Data entries
__________________________________________________

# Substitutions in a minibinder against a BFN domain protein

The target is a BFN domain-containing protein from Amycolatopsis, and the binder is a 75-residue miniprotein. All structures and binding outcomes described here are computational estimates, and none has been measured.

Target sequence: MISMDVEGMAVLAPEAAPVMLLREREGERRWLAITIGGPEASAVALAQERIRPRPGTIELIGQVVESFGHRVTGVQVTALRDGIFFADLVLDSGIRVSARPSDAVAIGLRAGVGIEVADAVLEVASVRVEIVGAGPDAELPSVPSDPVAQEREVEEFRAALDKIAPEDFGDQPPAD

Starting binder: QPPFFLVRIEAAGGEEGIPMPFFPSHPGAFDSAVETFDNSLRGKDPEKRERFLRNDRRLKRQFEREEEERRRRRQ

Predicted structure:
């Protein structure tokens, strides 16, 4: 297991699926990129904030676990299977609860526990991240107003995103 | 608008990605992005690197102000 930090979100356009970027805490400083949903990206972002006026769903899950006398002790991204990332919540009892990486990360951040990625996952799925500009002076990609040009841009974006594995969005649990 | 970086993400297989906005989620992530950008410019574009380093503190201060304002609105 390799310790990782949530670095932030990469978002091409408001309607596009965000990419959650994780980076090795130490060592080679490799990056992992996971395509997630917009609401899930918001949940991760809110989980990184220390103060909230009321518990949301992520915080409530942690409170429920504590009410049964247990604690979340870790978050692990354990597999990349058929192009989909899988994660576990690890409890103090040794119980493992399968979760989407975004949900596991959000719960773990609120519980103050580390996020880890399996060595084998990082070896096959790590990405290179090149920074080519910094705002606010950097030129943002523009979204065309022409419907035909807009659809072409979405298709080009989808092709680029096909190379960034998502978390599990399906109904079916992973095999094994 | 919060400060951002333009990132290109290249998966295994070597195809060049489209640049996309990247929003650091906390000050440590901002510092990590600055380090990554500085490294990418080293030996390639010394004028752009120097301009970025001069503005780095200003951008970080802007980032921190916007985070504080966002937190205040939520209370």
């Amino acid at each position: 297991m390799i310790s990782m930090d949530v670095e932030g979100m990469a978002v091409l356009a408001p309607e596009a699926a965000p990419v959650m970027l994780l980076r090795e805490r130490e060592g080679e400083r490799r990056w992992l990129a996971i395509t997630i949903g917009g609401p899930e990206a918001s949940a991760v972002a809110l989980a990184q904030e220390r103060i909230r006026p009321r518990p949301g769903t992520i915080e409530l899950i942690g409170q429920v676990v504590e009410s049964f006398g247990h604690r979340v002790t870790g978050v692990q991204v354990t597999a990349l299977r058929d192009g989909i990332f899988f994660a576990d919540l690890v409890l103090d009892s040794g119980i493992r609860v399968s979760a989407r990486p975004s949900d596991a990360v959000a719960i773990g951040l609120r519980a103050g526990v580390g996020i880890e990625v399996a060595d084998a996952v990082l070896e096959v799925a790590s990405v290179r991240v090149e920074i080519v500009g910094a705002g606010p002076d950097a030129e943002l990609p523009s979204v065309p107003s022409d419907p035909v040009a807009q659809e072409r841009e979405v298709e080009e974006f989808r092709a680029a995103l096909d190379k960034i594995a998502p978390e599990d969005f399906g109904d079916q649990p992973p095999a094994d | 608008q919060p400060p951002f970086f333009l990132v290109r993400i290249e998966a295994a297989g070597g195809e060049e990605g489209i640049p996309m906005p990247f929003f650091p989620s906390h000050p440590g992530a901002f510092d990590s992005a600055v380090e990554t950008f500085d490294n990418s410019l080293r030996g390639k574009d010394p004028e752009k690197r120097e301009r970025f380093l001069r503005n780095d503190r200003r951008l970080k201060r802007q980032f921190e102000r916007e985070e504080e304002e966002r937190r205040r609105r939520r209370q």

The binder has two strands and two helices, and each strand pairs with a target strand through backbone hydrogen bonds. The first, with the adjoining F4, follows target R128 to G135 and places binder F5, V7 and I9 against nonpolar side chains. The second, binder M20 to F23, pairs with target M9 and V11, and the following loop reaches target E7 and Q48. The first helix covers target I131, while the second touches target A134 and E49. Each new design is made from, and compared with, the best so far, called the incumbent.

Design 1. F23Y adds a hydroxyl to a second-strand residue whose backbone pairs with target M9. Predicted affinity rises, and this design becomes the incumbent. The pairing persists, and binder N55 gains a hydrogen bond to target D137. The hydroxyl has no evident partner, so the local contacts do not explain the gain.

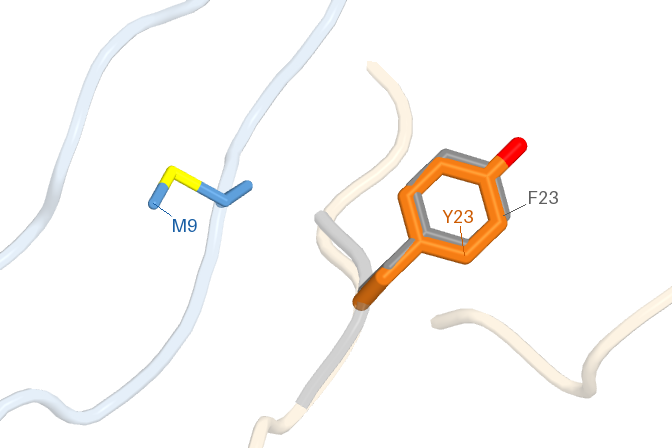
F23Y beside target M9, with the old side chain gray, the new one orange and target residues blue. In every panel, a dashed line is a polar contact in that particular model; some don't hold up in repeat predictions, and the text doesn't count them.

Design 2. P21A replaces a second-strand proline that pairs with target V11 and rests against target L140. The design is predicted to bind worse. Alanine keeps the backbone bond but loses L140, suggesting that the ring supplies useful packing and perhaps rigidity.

__________________________________________________

Task requirements:
Using the data above, return the lines from the one holding "Design 1. F23Y" through the one holding "F23Y beside target" exactly, but not the pictures.

Response area:
Design 1. F23Y adds a hydroxyl to a second-strand residue whose backbone pairs with target M9. Predicted affinity rises, and this design becomes the incumbent. The pairing persists, and binder N55 gains a hydrogen bond to target D137. The hydroxyl has no evident partner, so the local contacts do not explain the gain.

F23Y beside target M9, with the old side chain gray, the new one orange and target residues blue. In every panel, a dashed line is a polar contact in that particular model; some don't hold up in repeat predictions, and the text doesn't count them.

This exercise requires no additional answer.